• **BRIEF**
Please reproduce the entries exactly as they appear below, but not the pictures.

• **Records contained in a dataset**
···
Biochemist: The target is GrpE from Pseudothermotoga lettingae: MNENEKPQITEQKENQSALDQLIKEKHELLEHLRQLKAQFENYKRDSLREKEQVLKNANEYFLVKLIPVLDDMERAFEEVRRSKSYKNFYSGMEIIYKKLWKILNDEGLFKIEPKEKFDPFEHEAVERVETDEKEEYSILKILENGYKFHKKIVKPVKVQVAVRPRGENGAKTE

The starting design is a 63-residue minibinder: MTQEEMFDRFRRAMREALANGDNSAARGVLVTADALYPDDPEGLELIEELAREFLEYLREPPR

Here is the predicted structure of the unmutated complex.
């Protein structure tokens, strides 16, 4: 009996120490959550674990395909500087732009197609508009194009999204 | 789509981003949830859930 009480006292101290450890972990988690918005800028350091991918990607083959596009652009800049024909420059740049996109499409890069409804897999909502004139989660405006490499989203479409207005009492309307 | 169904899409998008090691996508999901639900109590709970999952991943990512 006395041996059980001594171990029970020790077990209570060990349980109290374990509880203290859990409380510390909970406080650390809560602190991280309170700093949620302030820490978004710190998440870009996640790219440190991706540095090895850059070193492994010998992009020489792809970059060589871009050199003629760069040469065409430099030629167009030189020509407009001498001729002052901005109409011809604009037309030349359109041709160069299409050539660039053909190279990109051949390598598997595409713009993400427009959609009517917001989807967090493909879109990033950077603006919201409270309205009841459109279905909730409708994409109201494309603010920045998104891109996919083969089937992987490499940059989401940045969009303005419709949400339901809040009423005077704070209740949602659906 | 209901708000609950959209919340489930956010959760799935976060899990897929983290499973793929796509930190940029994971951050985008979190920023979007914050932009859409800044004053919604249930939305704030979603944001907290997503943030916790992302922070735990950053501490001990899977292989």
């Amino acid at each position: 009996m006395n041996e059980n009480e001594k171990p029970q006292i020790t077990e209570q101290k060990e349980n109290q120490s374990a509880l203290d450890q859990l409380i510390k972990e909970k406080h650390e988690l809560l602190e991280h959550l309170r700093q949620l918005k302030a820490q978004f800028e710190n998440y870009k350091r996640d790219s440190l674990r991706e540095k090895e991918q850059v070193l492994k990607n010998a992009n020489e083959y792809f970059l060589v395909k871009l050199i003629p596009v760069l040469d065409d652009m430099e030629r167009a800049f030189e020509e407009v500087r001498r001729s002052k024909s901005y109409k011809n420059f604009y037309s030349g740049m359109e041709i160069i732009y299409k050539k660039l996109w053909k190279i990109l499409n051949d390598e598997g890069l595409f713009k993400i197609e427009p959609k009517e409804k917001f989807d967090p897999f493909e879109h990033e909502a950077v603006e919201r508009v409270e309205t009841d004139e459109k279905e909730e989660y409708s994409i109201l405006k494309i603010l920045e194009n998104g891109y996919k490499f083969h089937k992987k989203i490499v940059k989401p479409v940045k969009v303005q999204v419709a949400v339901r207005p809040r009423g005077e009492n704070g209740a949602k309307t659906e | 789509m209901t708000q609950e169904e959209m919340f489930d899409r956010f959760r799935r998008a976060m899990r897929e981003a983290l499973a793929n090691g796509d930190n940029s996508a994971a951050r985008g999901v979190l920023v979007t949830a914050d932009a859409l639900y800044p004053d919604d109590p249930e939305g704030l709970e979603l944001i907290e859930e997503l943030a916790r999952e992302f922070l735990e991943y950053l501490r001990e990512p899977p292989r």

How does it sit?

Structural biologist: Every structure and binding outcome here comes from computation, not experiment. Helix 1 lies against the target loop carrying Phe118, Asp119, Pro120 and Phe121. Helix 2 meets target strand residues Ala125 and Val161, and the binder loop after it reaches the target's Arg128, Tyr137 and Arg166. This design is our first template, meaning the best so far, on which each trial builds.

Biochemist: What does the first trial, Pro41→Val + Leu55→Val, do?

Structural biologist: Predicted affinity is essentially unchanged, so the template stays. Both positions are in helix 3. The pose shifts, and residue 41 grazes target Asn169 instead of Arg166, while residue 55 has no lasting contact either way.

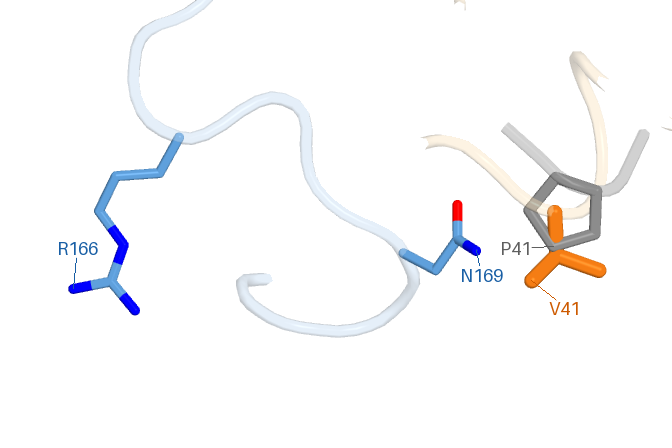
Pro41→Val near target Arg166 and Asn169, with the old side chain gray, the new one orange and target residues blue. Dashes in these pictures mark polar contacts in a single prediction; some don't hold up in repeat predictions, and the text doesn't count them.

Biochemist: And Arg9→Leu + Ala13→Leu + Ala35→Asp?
···
• **SOLVED PROBLEM**
Biochemist: The target is GrpE from Pseudothermotoga lettingae: MNENEKPQITEQKENQSALDQLIKEKHELLEHLRQLKAQFENYKRDSLREKEQVLKNANEYFLVKLIPVLDDMERAFEEVRRSKSYKNFYSGMEIIYKKLWKILNDEGLFKIEPKEKFDPFEHEAVERVETDEKEEYSILKILENGYKFHKKIVKPVKVQVAVRPRGENGAKTE

The starting design is a 63-residue minibinder: MTQEEMFDRFRRAMREALANGDNSAARGVLVTADALYPDDPEGLELIEELAREFLEYLREPPR

Here is the predicted structure of the unmutated complex.
């Protein structure tokens, strides 16, 4: 009996120490959550674990395909500087732009197609508009194009999204 | 789509981003949830859930 009480006292101290450890972990988690918005800028350091991918990607083959596009652009800049024909420059740049996109499409890069409804897999909502004139989660405006490499989203479409207005009492309307 | 169904899409998008090691996508999901639900109590709970999952991943990512 006395041996059980001594171990029970020790077990209570060990349980109290374990509880203290859990409380510390909970406080650390809560602190991280309170700093949620302030820490978004710190998440870009996640790219440190991706540095090895850059070193492994010998992009020489792809970059060589871009050199003629760069040469065409430099030629167009030189020509407009001498001729002052901005109409011809604009037309030349359109041709160069299409050539660039053909190279990109051949390598598997595409713009993400427009959609009517917001989807967090493909879109990033950077603006919201409270309205009841459109279905909730409708994409109201494309603010920045998104891109996919083969089937992987490499940059989401940045969009303005419709949400339901809040009423005077704070209740949602659906 | 209901708000609950959209919340489930956010959760799935976060899990897929983290499973793929796509930190940029994971951050985008979190920023979007914050932009859409800044004053919604249930939305704030979603944001907290997503943030916790992302922070735990950053501490001990899977292989």
């Amino acid at each position: 009996m006395n041996e059980n009480e001594k171990p029970q006292i020790t077990e209570q101290k060990e349980n109290q120490s374990a509880l203290d450890q859990l409380i510390k972990e909970k406080h650390e988690l809560l602190e991280h959550l309170r700093q949620l918005k302030a820490q978004f800028e710190n998440y870009k350091r996640d790219s440190l674990r991706e540095k090895e991918q850059v070193l492994k990607n010998a992009n020489e083959y792809f970059l060589v395909k871009l050199i003629p596009v760069l040469d065409d652009m430099e030629r167009a800049f030189e020509e407009v500087r001498r001729s002052k024909s901005y109409k011809n420059f604009y037309s030349g740049m359109e041709i160069i732009y299409k050539k660039l996109w053909k190279i990109l499409n051949d390598e598997g890069l595409f713009k993400i197609e427009p959609k009517e409804k917001f989807d967090p897999f493909e879109h990033e909502a950077v603006e919201r508009v409270e309205t009841d004139e459109k279905e909730e989660y409708s994409i109201l405006k494309i603010l920045e194009n998104g891109y996919k490499f083969h089937k992987k989203i490499v940059k989401p479409v940045k969009v303005q999204v419709a949400v339901r207005p809040r009423g005077e009492n704070g209740a949602k309307t659906e | 789509m209901t708000q609950e169904e959209m919340f489930d899409r956010f959760r799935r998008a976060m899990r897929e981003a983290l499973a793929n090691g796509d930190n940029s996508a994971a951050r985008g999901v979190l920023v979007t949830a914050d932009a859409l639900y800044p004053d919604d109590p249930e939305g704030l709970e979603l944001i907290e859930e997503l943030a916790r999952e992302f922070l735990e991943y950053l501490r001990e990512p899977p292989r």

How does it sit?

Structural biologist: Every structure and binding outcome here comes from computation, not experiment. Helix 1 lies against the target loop carrying Phe118, Asp119, Pro120 and Phe121. Helix 2 meets target strand residues Ala125 and Val161, and the binder loop after it reaches the target's Arg128, Tyr137 and Arg166. This design is our first template, meaning the best so far, on which each trial builds.

Biochemist: What does the first trial, Pro41→Val + Leu55→Val, do?

Structural biologist: Predicted affinity is essentially unchanged, so the template stays. Both positions are in helix 3. The pose shifts, and residue 41 grazes target Asn169 instead of Arg166, while residue 55 has no lasting contact either way.

Pro41→Val near target Arg166 and Asn169, with the old side chain gray, the new one orange and target residues blue. Dashes in these pictures mark polar contacts in a single prediction; some don't hold up in repeat predictions, and the text doesn't count them.

Biochemist: And Arg9→Leu + Ala13→Leu + Ala35→Asp?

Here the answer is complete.